CHICAGO – The American Bar Association, concluding a three-year study of capital punishment systems in eight states, found so many inequities and shortfalls that the group is calling for a nationwide moratorium on executions.

In a study released today, the organization, which comprises more than 400,000 attorneys, said that death penalty systems in Indiana, Georgia, Ohio, Alabama and Tennessee in particular had so many problems that those states should institute a temporary halt to executions immediately until further study can be conducted.

They were among eight states studied that provided the basis for the association’s call to halt executions nationwide.

“After carefully studying the way states across the spectrum handle executions, it has become crystal clear that the process is deeply flawed,” Stephen Hanlon, chairman of the ABA’s Death Penalty Moratorium Implementation Project, said in a statement.

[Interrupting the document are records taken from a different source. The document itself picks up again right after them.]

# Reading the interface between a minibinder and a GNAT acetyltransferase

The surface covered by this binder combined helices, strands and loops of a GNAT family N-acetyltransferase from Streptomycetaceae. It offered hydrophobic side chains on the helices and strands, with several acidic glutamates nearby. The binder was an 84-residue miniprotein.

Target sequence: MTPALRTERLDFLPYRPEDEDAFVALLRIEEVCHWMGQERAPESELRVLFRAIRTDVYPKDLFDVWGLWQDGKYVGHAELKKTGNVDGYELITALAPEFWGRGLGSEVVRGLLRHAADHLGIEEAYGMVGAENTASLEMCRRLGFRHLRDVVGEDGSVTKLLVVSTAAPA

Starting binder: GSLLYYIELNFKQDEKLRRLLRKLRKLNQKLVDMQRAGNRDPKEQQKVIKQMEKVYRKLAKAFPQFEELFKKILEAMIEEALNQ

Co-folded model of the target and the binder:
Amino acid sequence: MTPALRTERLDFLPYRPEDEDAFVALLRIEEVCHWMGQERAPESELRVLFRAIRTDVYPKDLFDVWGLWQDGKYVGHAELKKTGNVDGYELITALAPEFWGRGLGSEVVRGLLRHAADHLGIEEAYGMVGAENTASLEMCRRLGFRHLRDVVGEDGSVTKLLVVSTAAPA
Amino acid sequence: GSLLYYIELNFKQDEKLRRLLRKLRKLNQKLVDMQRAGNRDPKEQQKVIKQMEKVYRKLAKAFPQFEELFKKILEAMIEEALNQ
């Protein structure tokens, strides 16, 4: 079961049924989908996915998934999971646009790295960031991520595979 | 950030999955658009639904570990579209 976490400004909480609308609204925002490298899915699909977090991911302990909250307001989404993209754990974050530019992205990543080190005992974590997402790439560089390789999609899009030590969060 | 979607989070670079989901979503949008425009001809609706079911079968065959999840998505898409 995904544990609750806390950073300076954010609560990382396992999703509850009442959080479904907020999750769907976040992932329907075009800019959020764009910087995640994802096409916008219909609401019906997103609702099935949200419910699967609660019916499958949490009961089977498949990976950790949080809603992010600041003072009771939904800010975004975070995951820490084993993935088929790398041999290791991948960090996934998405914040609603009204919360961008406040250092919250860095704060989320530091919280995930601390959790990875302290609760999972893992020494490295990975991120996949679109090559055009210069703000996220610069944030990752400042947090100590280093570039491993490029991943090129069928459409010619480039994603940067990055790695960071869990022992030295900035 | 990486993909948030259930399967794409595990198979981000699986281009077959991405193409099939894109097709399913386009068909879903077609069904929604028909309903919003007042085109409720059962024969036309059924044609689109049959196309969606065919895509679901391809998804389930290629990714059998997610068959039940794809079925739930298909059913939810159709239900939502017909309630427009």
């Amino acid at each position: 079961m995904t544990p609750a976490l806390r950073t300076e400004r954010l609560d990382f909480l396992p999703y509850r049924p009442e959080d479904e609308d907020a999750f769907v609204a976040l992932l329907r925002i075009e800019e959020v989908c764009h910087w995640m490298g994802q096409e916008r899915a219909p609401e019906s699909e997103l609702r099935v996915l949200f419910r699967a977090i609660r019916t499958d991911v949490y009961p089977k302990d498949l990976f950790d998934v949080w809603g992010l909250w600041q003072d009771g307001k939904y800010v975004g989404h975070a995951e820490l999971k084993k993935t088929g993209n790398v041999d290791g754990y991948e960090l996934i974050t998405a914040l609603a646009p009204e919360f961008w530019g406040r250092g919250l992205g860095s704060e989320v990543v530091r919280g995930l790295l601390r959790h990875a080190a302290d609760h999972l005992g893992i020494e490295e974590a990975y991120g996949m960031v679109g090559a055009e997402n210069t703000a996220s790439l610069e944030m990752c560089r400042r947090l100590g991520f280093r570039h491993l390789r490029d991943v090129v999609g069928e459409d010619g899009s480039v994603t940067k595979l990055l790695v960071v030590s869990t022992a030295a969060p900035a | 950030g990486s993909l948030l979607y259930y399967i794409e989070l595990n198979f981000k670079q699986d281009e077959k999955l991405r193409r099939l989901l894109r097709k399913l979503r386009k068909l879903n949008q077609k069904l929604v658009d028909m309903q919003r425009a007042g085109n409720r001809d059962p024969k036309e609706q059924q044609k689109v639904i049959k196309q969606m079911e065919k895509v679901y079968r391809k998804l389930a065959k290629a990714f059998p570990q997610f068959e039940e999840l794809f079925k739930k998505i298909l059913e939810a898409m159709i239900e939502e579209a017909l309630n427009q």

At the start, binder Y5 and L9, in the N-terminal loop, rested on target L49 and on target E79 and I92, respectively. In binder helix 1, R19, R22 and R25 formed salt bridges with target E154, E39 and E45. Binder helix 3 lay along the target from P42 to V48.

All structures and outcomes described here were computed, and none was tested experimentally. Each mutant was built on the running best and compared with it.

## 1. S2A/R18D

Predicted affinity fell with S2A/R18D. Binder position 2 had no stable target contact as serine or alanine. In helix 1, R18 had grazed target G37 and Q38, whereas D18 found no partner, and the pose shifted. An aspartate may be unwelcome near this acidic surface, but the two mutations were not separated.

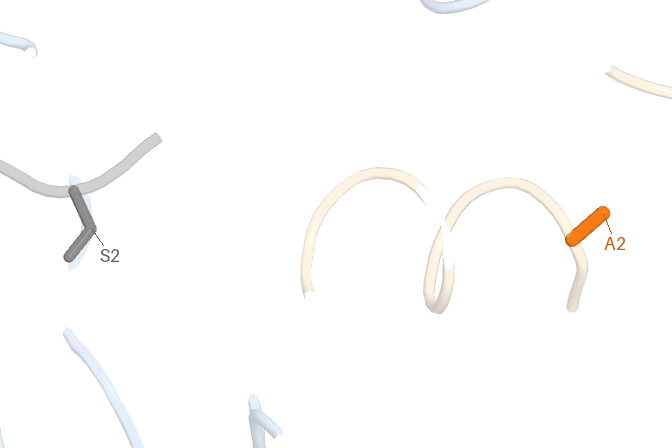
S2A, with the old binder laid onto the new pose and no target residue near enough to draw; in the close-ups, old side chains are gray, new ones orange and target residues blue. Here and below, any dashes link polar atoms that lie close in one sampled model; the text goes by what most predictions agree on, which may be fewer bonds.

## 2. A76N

The study also focused on death penalty systems in Arizona, Florida and Pennsylvania, but did not find the same serious conditions as cited in the other five. The ABA says it does not take a position either for or against the death penalty.

“The death penalty system is rife with irregularity – supporting the need for a moratorium until states can ensure fairness and accuracy,” Hanlon said.

Joshua Marquis, district attorney in Clatsop County, Ore., and a vice president of the National District Attorneys Association, said, “I think the ABA should drop its pretense of being neutral on the death penalty. … They are being disingenuous by simply declaring that they want a moratorium.”

Marquis, who supports the death penalty, said, “There is no doubt that you could always improve on the system. But the things they’ve cited suggest epidemics when they aren’t.

“It is completely false to say that across the board crime labs are riddled with problems or that evidence is not retained,” Marquis said. Beginning in 1997, the ABA called for moratoriums until “a thorough and exhaustive study to determine whether its system meets legal standards for fairness and due process” can be conducted.

“When a life is at stake, there is no room for error or injustice,” the new report said. “Ultimately, serious problems were found in every state death penalty system.”